───── Input data

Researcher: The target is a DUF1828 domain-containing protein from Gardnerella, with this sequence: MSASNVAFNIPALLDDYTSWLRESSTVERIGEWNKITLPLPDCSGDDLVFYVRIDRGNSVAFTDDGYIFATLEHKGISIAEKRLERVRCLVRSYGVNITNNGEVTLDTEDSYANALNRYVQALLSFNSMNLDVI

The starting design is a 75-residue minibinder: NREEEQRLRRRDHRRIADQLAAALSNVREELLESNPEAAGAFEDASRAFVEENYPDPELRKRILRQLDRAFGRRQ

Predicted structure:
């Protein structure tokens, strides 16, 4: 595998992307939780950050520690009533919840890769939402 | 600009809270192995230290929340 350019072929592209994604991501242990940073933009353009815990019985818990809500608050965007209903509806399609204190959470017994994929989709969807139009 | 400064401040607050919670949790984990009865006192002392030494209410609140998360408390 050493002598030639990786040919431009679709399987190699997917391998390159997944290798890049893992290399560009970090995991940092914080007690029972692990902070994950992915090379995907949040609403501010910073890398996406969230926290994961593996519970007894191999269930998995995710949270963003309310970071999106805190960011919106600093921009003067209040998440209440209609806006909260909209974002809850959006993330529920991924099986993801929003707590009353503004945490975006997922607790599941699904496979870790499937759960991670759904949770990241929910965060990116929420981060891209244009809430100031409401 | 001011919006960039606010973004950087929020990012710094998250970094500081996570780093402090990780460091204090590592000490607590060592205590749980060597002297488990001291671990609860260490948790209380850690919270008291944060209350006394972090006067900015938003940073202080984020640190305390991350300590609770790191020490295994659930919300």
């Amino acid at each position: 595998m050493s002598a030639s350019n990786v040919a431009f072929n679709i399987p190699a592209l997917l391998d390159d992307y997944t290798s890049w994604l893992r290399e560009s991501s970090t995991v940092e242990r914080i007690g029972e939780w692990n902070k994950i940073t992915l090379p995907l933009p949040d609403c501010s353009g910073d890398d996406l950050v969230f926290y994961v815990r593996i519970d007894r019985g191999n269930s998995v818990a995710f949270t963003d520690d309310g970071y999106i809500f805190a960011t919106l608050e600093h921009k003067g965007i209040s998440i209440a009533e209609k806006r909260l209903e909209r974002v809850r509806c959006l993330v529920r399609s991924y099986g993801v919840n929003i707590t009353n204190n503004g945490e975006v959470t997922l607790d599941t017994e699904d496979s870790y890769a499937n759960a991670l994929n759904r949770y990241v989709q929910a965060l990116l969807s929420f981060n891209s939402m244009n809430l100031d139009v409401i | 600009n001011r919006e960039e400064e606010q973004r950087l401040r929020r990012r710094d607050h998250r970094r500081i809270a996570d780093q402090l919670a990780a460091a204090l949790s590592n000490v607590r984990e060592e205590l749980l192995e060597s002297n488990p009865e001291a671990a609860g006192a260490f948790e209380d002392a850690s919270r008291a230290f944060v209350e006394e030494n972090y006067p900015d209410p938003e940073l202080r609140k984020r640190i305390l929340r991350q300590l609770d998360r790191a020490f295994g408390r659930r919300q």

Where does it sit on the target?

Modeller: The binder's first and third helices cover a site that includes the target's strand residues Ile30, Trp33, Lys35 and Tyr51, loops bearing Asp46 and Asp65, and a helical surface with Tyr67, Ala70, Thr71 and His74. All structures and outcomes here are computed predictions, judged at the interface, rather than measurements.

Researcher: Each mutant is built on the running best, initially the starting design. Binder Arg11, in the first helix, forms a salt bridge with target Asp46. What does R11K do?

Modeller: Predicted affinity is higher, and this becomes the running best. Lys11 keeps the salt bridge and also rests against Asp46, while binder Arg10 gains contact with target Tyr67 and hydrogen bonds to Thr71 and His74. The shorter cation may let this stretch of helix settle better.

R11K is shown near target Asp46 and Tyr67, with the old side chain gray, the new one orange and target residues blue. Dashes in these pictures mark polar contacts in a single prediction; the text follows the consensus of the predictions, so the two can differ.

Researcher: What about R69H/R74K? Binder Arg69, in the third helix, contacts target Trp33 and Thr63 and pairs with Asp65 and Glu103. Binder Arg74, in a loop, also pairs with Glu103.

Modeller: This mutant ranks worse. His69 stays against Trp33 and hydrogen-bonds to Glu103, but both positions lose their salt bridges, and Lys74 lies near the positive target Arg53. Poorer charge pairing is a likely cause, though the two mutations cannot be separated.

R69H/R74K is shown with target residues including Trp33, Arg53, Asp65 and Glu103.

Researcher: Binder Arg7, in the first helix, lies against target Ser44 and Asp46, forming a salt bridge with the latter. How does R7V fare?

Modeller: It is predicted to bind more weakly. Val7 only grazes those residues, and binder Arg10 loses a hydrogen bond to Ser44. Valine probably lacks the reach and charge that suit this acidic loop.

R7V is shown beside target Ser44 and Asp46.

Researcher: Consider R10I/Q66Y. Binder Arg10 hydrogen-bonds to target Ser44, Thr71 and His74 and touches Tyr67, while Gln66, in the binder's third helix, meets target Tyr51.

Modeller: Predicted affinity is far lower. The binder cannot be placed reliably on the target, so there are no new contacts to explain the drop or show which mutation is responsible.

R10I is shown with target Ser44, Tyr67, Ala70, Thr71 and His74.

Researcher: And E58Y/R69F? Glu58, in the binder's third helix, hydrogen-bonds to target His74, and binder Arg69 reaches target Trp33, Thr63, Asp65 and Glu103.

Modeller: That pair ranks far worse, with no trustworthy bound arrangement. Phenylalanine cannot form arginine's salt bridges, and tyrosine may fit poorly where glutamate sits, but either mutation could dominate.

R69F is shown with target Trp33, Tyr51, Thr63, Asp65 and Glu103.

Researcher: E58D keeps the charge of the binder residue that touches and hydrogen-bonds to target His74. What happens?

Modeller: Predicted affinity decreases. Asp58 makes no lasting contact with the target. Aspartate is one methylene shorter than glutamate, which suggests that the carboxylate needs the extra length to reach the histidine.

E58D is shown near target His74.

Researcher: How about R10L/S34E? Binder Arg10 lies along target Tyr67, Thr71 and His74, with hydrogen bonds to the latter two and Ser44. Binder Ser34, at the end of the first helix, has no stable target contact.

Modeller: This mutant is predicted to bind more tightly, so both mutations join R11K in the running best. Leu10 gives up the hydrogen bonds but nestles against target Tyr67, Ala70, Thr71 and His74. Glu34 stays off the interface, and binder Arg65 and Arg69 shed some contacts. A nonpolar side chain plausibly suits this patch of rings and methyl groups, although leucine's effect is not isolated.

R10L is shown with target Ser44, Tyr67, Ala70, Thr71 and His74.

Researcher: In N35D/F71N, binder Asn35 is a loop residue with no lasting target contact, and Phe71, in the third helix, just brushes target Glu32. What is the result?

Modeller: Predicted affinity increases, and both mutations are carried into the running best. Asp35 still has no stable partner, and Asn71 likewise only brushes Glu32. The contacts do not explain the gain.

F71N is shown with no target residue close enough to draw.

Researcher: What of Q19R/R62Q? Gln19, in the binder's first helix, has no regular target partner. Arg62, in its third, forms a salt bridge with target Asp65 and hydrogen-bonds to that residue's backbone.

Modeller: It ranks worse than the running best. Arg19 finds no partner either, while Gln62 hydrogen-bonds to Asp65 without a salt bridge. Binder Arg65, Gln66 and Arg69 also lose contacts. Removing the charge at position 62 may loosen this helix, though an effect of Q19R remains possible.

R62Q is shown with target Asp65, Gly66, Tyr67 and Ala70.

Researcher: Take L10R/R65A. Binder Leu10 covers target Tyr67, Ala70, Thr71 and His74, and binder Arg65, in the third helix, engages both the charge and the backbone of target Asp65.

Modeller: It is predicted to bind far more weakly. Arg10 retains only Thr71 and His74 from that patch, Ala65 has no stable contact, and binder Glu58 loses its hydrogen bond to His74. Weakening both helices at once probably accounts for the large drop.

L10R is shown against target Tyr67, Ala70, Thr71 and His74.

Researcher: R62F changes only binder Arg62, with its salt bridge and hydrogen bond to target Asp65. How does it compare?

──────────

Out of the entries above, write out only the lines between the line holding "R11K is shown" and the line holding "Researcher: What about", inclusive, each exactly as given.

R11K is shown near target Asp46 and Tyr67, with the old side chain gray, the new one orange and target residues blue. Dashes in these pictures mark polar contacts in a single prediction; the text follows the consensus of the predictions, so the two can differ.

Researcher: What about R69H/R74K? Binder Arg69, in the third helix, contacts target Trp33 and Thr63 and pairs with Asp65 and Glu103. Binder Arg74, in a loop, also pairs with Glu103.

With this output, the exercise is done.